The problem is that today many of the initiatives committed to socio-ecological transformation work in isolation rather than in relation to each other. There is still a lack of a common strategy that takes account of global interrelationships.
This is precisely one of the initial considerations of class politics at the cutting edge. Connected with this is the hope of leaving the particularization of left-wing politics behind, of returning to something universal.
For this, above all, agreement on basic principles is needed. Here anti-capitalism certainly plays an important role. Take the UN's sustainable development agenda with its 17 goals and 169 sub-goals. A wonderful sounding agenda that leaves nothing out. Many NGOs were very happy that they were able to accommodate their respective goals - in the joy, the real problem was lost sight of: The implementing regulations state that the countries themselves are responsible for achieving the goals and that growth must therefore be the first priority. However, there is no mention of a fair distribution of existing resources. Ultimately, this agenda attempts to square the circle. But how can a destructive mode of production save the environment and how can a system that systematically produces poverty eradicate poverty? Sustainable change can only succeed if we keep the whole picture in mind.

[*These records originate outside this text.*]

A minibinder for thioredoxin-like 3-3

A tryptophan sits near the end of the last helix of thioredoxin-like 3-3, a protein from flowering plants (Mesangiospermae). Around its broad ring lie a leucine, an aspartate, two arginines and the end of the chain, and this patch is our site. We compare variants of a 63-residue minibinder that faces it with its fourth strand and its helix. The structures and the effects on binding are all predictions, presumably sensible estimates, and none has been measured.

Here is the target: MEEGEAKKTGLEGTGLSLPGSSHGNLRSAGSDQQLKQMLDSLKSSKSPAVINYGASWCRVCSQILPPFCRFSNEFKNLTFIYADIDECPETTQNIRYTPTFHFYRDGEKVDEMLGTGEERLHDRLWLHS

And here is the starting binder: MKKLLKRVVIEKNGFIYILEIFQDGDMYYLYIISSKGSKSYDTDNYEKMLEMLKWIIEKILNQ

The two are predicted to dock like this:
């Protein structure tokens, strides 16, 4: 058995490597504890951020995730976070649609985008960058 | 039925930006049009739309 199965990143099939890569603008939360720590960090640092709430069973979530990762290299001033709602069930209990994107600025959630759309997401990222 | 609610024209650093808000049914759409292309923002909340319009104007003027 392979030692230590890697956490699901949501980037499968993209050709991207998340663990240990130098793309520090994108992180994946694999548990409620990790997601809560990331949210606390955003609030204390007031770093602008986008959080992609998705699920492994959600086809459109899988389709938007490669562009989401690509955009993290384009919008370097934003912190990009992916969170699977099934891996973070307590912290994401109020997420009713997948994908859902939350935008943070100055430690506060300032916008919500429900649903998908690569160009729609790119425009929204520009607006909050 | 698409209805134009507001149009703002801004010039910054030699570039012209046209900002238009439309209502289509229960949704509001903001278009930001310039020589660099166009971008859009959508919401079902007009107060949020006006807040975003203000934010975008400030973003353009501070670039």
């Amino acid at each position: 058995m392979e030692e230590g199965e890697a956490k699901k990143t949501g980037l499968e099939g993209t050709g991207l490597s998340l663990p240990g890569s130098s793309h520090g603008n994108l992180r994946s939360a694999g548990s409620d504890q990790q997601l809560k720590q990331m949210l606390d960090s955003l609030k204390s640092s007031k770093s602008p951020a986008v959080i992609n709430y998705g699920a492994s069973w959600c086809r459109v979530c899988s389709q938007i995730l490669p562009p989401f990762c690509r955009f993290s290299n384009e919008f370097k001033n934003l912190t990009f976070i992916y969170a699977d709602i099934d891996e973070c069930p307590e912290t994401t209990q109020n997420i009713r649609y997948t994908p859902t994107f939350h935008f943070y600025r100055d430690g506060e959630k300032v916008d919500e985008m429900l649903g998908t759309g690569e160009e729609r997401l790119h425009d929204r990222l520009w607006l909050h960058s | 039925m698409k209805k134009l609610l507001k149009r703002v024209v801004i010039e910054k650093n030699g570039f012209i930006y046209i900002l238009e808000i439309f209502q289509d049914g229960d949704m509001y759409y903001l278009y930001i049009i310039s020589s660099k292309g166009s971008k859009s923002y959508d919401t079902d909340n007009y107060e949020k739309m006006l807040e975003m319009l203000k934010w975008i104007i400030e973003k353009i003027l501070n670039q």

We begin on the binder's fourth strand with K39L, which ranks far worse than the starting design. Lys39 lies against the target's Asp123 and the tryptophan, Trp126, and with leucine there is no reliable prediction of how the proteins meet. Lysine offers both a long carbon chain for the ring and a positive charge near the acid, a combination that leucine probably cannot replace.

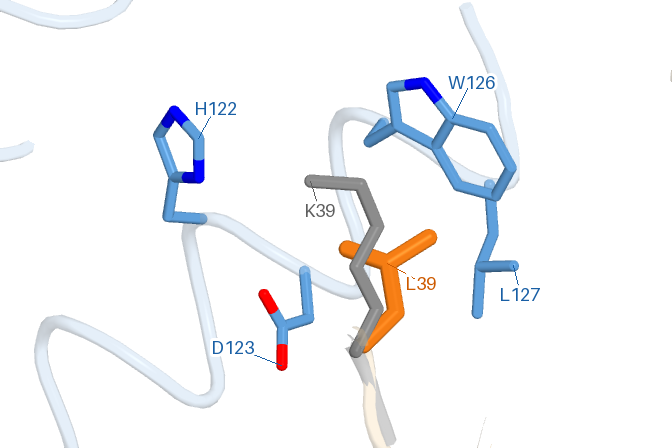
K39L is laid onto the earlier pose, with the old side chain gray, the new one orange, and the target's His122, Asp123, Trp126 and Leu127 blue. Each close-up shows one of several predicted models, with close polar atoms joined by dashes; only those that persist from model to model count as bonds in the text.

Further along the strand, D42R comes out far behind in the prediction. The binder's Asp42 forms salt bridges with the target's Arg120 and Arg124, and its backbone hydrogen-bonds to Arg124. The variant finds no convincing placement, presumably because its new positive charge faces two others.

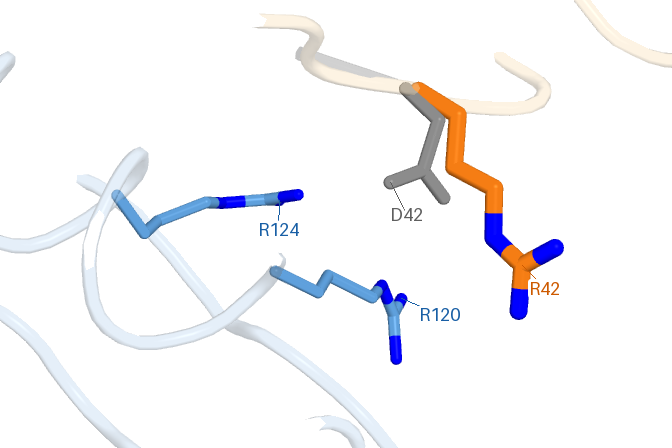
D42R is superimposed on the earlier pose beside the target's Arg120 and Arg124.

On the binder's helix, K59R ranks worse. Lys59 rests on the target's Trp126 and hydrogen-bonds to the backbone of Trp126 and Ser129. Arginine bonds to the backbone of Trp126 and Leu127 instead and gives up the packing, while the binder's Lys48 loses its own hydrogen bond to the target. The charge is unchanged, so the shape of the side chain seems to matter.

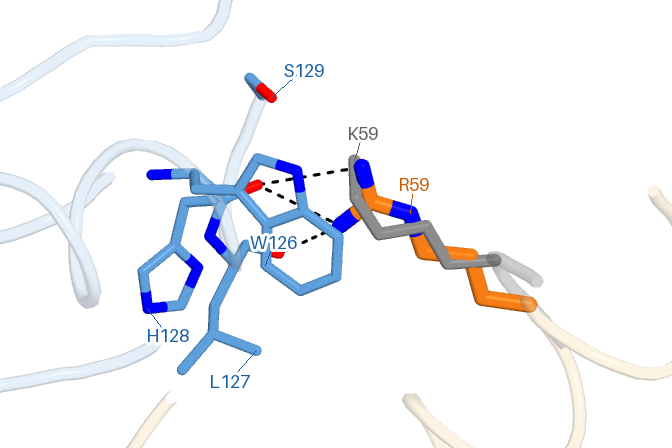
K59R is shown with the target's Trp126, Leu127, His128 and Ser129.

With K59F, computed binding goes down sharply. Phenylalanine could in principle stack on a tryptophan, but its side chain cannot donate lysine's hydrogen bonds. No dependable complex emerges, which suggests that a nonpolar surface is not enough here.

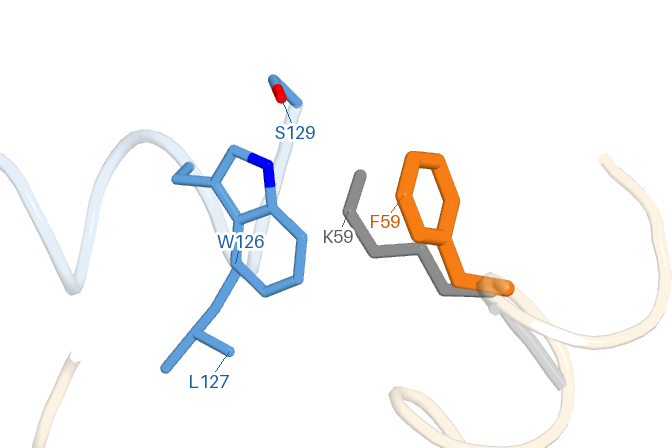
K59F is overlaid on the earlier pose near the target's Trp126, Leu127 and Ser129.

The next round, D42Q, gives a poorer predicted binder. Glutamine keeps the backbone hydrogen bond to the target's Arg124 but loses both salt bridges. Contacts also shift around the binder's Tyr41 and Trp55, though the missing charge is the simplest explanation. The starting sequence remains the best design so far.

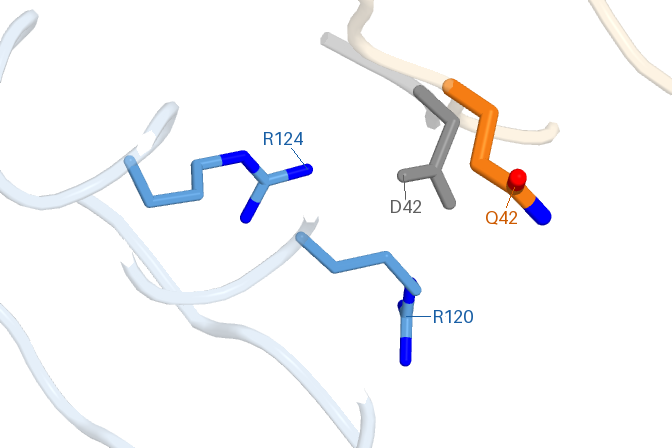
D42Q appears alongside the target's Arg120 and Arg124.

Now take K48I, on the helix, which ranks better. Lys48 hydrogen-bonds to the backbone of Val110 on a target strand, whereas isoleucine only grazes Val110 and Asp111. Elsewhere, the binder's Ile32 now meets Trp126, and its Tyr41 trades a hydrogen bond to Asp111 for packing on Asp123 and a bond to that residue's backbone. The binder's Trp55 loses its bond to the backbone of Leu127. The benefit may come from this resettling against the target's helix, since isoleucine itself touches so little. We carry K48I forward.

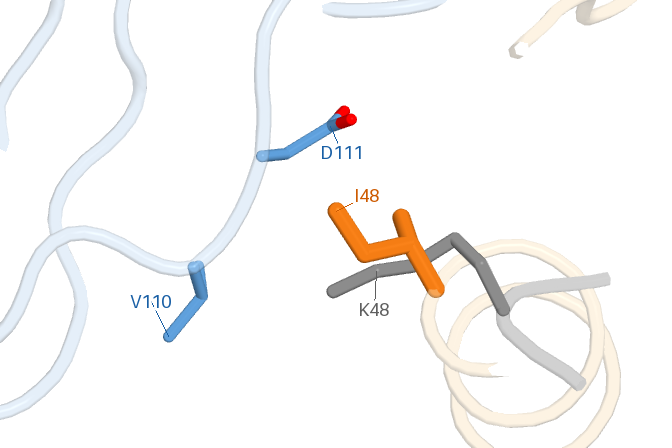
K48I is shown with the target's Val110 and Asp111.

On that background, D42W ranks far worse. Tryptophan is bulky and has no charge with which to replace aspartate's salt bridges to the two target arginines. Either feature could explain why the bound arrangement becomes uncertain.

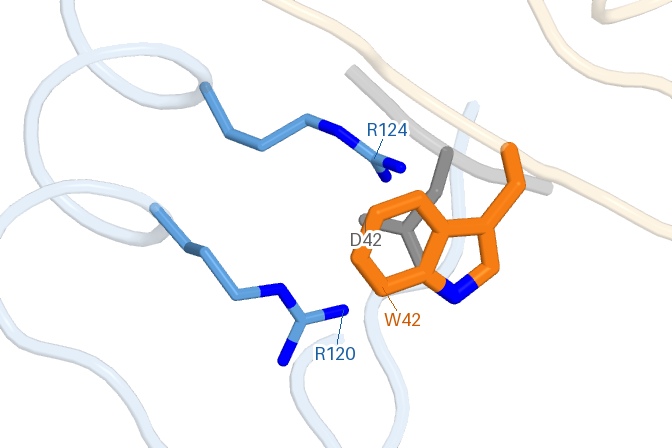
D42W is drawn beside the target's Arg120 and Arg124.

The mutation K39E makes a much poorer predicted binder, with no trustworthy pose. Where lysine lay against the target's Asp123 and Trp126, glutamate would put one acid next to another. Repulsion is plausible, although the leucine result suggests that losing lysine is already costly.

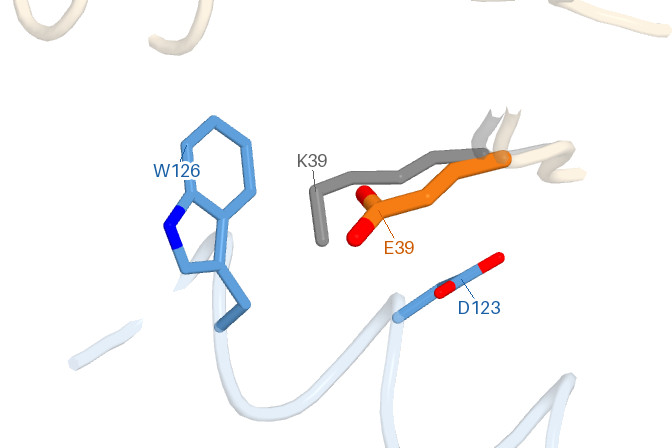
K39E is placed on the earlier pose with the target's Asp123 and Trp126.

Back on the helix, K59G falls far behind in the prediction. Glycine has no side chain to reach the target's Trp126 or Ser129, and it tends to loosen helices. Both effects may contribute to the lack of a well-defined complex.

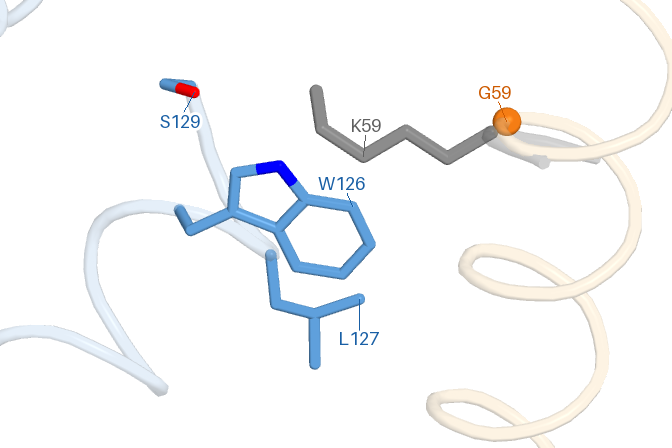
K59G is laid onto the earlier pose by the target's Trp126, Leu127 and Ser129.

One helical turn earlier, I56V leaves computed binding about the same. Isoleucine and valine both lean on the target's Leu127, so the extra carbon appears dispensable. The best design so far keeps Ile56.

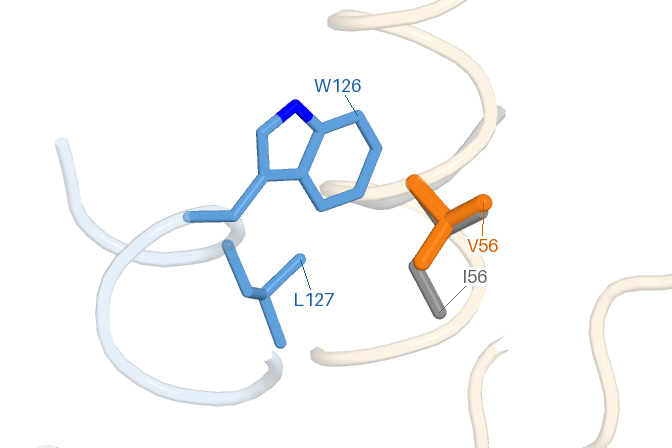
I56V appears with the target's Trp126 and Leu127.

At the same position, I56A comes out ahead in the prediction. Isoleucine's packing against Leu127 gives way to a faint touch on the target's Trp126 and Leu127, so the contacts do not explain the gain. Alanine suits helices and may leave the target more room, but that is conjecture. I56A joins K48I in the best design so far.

Does this require a utopia?
It is about developing ideas that we can counteract the destruction. We have to make it clear that things can be done differently. This also requires a vision of sociality in a global context. One that is no longer driven by competition and the pursuit of private profit, but by mutual concern and shared responsibility for the whole, by solidarity.
Thomas Gebauer, 64, is a sociologist, psychologist and human rights activist. He has been working in the field of international aid for a good 40 years, and was for many years managing director of the aid organization medico international. Today he is spokesman for the Medico Foundation. In the early 1990s he initiated the "International Campaign to Ban Landmines", which was awarded the Nobel Peace Prize in 1997.